(劇評)『劇処』風の流れを追って

この文章は、2016年11月5日(土)19:00開演の演芸列車『東西本線』『CSG48~48番目の赤穂浪士~』についての劇評です。

 さあっと風が吹き抜けたように思える芝居だった。しかし、温風、冷風、順風、逆風……何とも形容し難い。この捉え難さの理由はどこにあったのか。

 浅野内匠頭の仇を討つため、吉良上野介邸に討ち入りを果たした赤穂浪士たちの物語が『忠臣蔵』である。討ち入りに参加したのは47人と語られてきたが、実は48番目の赤穂浪士がいたのだ。演芸列車『東西本線』の『CSG48~48番目の赤穂浪士~』(脚本・演出 東川清文 )は、この史実を元にしたフィクションである。

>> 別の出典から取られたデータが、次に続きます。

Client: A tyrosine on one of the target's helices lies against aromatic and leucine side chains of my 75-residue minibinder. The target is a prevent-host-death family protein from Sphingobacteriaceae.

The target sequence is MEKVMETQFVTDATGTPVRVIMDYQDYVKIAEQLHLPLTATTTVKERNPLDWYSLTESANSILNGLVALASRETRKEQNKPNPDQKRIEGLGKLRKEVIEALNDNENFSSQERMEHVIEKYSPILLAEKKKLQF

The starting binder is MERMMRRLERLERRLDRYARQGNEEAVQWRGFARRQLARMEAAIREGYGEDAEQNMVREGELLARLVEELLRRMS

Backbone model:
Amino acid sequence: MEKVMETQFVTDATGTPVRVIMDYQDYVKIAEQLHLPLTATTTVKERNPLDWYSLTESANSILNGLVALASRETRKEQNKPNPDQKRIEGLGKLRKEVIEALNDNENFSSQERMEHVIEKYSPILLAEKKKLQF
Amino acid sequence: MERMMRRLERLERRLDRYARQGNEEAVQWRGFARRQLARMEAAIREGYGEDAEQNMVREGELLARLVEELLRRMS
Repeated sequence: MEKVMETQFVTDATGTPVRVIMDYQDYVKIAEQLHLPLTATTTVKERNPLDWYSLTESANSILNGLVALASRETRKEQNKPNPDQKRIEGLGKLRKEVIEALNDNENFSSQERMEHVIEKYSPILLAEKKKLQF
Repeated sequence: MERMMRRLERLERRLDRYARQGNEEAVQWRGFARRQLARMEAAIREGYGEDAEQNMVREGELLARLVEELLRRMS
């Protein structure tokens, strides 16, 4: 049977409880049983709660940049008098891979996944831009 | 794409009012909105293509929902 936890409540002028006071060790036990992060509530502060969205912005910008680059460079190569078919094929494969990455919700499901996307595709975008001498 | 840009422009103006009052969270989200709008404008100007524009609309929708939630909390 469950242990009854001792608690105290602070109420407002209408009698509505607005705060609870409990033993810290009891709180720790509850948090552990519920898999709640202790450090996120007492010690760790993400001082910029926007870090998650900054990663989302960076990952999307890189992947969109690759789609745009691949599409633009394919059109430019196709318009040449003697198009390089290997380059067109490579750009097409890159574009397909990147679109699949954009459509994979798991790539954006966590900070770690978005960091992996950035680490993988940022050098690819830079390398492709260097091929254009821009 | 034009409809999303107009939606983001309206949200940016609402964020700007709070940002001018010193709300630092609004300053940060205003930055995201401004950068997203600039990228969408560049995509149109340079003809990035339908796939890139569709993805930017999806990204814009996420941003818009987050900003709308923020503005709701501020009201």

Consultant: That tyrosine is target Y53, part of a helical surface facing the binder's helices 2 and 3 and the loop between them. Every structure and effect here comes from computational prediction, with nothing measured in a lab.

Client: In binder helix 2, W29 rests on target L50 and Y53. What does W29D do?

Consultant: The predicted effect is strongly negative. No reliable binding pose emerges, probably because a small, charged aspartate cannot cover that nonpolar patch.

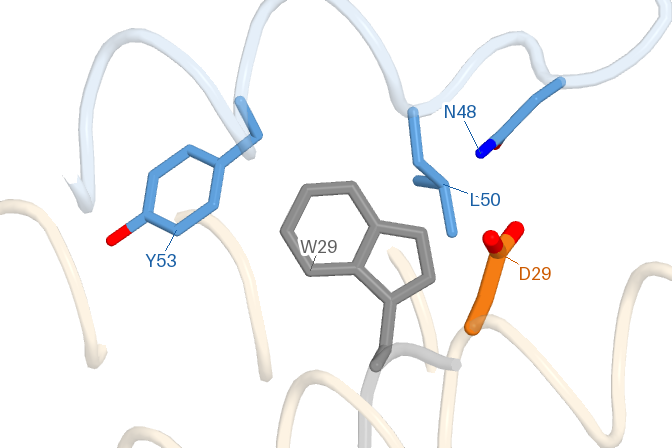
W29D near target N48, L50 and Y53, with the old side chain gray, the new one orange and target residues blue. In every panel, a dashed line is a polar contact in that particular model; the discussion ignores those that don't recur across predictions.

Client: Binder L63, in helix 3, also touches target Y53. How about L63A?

 浅野内匠頭が切腹してから、一年が過ぎた。臣下にあった藩士たちは敵を討とうと、討ち入りの起請文を大石内蔵助に提出するが、これを返されてしまう。納得いかないのが堀部安兵衛武庸(西本浩明)。間十次郎光興(中西弘)と共に、萱野三平重実(東川清文)の家を訪ねる。皆でもう一度大石内蔵助に直談判しようというのだ。息子の安兵衛を追って、堀部弥兵衛金丸(新保正)もやってくる。直談判するかどうか、票を入れて決めようということになり、碁石が用意される。白が多ければ行う。黒ならばあきらめるとする。その結果、白が3つに、黒が1つだった。もう一度投票が行われるが、結果は同じ。黒を入れた者探しが始まる。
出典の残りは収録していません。